▸ **Given data**
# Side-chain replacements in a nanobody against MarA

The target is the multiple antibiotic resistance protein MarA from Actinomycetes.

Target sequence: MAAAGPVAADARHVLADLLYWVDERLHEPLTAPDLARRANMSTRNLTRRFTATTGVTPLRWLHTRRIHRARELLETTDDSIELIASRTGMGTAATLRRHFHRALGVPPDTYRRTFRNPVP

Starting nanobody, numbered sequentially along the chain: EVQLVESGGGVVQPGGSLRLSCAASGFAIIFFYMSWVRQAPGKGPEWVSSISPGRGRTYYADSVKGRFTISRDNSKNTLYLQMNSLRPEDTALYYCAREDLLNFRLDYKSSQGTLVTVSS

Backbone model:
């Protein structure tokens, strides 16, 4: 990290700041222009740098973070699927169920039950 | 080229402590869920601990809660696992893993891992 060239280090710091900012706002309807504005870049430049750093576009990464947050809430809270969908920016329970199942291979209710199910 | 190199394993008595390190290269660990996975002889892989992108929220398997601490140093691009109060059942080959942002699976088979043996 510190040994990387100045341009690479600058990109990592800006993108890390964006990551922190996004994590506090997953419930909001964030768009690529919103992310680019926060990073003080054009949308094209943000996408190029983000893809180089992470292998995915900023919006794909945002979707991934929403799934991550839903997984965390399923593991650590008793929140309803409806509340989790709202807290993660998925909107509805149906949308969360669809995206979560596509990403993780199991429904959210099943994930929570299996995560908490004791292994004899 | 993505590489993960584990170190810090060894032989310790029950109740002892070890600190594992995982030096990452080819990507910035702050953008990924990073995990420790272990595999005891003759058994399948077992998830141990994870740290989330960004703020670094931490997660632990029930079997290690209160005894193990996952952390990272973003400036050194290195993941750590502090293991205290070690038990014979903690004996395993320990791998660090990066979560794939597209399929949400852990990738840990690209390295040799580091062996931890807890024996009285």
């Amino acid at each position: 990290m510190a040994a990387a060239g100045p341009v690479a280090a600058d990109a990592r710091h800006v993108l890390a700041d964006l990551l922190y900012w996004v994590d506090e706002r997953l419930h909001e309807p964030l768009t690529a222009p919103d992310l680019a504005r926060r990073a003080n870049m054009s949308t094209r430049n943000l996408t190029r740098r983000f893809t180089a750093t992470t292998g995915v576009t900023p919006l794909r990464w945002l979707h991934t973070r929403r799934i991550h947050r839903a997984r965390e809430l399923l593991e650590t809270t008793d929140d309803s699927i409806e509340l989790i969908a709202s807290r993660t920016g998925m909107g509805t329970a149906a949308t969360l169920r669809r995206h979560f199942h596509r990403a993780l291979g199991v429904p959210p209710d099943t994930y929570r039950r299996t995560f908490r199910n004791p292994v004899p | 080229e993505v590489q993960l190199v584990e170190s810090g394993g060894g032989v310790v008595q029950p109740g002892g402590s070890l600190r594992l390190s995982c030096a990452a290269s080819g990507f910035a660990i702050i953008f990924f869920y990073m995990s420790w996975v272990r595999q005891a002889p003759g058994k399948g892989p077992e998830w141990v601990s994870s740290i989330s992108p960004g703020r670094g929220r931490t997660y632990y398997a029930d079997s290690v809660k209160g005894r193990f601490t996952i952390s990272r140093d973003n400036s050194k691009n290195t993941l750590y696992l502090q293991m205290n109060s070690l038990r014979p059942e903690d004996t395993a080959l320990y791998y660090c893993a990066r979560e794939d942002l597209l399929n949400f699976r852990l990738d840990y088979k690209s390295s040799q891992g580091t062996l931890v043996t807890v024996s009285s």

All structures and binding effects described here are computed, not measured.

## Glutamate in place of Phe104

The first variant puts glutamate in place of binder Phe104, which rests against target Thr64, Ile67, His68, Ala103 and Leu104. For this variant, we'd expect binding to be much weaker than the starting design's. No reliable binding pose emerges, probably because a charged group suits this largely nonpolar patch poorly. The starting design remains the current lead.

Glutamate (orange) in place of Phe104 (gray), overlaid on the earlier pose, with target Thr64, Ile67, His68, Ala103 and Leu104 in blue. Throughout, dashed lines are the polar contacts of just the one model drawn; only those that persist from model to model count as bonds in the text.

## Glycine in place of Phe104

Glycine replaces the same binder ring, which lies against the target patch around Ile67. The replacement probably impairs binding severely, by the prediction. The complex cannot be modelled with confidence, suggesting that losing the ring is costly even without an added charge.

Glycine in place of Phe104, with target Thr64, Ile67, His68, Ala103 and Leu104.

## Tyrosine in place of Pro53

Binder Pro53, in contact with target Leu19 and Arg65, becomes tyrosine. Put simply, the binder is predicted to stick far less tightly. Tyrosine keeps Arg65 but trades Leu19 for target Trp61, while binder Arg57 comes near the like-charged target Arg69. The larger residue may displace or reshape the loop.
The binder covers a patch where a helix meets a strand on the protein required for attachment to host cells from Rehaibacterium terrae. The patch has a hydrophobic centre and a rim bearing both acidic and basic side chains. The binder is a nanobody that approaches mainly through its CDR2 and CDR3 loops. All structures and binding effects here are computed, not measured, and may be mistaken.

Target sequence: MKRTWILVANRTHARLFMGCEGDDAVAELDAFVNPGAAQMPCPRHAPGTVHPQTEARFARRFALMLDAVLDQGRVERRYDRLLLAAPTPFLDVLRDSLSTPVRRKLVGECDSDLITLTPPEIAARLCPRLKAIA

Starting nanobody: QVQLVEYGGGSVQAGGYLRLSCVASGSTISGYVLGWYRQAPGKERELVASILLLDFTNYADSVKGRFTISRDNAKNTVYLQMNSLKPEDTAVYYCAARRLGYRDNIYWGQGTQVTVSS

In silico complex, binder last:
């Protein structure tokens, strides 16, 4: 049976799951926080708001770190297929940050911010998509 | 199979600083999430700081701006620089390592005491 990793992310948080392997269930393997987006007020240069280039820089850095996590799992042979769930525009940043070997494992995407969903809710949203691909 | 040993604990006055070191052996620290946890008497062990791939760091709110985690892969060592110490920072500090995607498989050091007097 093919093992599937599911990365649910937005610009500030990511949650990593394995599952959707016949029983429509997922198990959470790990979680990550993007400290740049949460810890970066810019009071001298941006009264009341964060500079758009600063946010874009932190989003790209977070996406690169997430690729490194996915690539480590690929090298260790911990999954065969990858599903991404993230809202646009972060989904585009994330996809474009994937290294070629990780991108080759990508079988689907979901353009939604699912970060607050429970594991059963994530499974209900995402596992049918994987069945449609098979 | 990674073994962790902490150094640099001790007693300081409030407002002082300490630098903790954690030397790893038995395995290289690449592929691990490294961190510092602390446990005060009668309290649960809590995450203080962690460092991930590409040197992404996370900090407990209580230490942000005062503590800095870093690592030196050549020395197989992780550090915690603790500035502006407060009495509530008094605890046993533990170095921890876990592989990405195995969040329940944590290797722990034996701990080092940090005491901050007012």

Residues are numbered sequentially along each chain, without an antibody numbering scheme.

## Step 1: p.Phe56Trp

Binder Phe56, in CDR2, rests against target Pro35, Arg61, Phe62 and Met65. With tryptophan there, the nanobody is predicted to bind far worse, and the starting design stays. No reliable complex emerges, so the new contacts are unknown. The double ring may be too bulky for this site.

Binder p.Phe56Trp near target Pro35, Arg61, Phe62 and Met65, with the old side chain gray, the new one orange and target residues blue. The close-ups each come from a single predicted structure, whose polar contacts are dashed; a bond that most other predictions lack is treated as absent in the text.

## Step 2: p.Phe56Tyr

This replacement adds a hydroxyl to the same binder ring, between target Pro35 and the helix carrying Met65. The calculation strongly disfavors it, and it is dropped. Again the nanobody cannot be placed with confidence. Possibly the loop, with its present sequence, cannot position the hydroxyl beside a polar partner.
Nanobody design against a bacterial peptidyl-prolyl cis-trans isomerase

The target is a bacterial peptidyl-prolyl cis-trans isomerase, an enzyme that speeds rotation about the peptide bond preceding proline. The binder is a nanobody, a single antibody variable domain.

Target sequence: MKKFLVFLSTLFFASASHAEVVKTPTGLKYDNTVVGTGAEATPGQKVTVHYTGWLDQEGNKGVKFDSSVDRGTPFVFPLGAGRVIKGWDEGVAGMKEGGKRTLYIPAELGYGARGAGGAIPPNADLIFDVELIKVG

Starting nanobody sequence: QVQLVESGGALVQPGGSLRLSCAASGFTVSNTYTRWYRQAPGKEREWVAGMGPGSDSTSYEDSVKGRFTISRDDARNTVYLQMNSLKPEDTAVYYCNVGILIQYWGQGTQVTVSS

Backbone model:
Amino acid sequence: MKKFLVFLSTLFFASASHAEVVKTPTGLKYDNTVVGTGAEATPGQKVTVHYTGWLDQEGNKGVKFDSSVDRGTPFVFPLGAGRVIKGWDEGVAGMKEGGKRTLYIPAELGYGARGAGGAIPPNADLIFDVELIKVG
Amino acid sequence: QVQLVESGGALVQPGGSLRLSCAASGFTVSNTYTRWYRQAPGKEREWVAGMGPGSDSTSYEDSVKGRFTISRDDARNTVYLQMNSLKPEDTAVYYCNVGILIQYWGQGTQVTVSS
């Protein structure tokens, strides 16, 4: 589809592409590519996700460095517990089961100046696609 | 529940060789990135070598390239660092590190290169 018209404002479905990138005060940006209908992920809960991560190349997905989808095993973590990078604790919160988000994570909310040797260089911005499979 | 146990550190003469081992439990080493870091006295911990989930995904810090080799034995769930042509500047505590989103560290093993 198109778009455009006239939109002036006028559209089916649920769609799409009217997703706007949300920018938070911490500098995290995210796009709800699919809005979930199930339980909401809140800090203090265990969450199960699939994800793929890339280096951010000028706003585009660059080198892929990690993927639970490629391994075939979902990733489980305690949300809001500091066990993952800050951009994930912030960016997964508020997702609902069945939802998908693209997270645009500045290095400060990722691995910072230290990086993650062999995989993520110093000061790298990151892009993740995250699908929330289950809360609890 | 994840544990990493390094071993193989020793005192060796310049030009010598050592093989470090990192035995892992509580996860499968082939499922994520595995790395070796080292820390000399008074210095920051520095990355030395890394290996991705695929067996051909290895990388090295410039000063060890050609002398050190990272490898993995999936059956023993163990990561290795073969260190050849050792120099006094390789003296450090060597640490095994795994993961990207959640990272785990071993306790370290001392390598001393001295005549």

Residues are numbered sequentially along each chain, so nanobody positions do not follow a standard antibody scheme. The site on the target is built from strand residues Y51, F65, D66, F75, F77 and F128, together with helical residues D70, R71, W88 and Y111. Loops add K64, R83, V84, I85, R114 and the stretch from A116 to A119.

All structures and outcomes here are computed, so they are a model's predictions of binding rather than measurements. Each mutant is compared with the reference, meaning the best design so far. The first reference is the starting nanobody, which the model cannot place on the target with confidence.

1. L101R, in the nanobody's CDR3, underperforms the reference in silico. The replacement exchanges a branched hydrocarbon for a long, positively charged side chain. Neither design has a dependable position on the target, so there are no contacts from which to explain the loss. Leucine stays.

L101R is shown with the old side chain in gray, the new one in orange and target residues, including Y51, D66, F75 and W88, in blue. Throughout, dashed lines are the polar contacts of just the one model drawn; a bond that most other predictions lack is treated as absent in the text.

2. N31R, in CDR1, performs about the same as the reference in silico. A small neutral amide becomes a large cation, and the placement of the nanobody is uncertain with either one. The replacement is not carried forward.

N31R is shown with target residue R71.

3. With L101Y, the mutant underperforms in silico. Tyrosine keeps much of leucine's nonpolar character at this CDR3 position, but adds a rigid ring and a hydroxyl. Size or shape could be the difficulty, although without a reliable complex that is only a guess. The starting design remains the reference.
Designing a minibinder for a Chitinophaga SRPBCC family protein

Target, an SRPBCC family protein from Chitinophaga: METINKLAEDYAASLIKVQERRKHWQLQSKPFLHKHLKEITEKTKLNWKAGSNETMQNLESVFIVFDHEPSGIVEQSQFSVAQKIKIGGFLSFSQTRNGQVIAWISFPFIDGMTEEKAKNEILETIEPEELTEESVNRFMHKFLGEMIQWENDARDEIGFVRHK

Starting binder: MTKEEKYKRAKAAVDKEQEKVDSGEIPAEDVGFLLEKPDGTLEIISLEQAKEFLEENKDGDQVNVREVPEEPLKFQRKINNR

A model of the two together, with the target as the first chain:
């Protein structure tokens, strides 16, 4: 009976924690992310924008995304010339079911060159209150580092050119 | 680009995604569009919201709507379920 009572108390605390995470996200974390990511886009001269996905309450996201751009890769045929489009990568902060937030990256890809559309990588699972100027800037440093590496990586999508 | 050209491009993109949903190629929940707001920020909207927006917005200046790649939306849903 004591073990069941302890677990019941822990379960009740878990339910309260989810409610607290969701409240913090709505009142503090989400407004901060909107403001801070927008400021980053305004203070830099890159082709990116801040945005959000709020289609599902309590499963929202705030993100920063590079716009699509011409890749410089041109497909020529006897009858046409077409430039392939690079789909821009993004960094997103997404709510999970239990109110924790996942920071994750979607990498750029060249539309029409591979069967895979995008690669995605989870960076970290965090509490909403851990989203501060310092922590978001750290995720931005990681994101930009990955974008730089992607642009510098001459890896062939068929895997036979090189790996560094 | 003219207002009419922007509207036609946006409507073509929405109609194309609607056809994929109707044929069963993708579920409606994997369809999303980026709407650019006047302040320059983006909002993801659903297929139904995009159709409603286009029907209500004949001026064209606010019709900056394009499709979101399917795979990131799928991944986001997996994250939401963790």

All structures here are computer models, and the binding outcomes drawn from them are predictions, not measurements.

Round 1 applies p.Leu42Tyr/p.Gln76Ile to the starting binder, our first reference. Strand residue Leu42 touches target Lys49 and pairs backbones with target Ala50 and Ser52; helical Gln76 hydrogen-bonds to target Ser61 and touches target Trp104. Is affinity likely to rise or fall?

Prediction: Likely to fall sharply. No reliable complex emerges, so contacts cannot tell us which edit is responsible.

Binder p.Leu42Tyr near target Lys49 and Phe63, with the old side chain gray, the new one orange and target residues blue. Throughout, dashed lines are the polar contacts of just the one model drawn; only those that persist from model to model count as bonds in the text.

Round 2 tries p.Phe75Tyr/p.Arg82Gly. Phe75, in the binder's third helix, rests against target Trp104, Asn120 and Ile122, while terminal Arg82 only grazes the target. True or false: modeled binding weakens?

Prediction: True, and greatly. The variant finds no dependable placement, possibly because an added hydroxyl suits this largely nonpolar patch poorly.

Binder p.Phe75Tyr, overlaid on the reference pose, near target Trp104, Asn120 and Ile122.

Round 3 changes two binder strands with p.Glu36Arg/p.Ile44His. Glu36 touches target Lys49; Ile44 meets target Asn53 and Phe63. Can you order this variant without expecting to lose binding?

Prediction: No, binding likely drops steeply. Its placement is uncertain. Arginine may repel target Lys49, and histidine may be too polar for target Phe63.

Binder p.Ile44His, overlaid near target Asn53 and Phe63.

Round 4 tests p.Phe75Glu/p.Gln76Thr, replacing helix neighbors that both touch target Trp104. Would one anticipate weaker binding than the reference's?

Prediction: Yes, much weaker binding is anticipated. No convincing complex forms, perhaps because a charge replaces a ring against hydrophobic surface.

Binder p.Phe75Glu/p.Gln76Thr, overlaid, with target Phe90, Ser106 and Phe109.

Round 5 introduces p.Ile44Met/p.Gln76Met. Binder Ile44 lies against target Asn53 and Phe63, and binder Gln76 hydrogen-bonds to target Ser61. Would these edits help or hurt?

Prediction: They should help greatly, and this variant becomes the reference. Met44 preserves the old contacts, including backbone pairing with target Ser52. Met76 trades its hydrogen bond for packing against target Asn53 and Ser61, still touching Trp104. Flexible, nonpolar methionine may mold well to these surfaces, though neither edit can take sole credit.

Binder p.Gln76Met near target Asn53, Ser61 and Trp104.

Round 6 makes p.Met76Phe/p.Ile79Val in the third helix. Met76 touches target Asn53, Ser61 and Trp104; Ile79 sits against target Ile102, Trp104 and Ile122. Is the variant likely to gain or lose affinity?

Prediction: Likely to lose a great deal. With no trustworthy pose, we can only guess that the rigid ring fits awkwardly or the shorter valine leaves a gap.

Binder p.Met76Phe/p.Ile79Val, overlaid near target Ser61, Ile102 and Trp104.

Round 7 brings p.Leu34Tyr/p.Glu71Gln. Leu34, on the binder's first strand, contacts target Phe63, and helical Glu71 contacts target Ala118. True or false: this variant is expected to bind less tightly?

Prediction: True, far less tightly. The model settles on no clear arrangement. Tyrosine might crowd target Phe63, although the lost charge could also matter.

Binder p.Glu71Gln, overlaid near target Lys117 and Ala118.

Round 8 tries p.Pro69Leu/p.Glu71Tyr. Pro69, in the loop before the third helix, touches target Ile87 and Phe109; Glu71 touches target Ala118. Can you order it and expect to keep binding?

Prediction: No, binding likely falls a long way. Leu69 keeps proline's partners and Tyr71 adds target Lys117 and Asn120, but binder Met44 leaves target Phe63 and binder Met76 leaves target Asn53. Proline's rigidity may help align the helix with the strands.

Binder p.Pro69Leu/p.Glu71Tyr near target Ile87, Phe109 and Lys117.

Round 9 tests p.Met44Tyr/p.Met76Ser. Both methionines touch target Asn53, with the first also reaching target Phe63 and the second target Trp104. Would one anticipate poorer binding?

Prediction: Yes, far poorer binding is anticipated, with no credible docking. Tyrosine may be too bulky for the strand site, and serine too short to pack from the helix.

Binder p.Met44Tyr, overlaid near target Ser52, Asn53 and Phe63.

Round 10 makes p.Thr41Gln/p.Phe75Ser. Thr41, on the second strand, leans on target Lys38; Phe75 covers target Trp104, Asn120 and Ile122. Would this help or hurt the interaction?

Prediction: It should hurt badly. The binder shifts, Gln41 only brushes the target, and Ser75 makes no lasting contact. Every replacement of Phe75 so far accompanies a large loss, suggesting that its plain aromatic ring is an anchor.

▸ **Assigned task**
Among the entries above, locate the lines containing "Round 6 makes" and "Round 9 tests", and transcribe exactly those two lines and all lines between.

▸ **Reply**
Round 6 makes p.Met76Phe/p.Ile79Val in the third helix. Met76 touches target Asn53, Ser61 and Trp104; Ile79 sits against target Ile102, Trp104 and Ile122. Is the variant likely to gain or lose affinity?

Prediction: Likely to lose a great deal. With no trustworthy pose, we can only guess that the rigid ring fits awkwardly or the shorter valine leaves a gap.

Binder p.Met76Phe/p.Ile79Val, overlaid near target Ser61, Ile102 and Trp104.

Round 7 brings p.Leu34Tyr/p.Glu71Gln. Leu34, on the binder's first strand, contacts target Phe63, and helical Glu71 contacts target Ala118. True or false: this variant is expected to bind less tightly?

Prediction: True, far less tightly. The model settles on no clear arrangement. Tyrosine might crowd target Phe63, although the lost charge could also matter.

Binder p.Glu71Gln, overlaid near target Lys117 and Ala118.

Round 8 tries p.Pro69Leu/p.Glu71Tyr. Pro69, in the loop before the third helix, touches target Ile87 and Phe109; Glu71 touches target Ala118. Can you order it and expect to keep binding?

Prediction: No, binding likely falls a long way. Leu69 keeps proline's partners and Tyr71 adds target Lys117 and Asn120, but binder Met44 leaves target Phe63 and binder Met76 leaves target Asn53. Proline's rigidity may help align the helix with the strands.

Binder p.Pro69Leu/p.Glu71Tyr near target Ile87, Phe109 and Lys117.

Round 9 tests p.Met44Tyr/p.Met76Ser. Both methionines touch target Asn53, with the first also reaching target Phe63 and the second target Trp104. Would one anticipate poorer binding?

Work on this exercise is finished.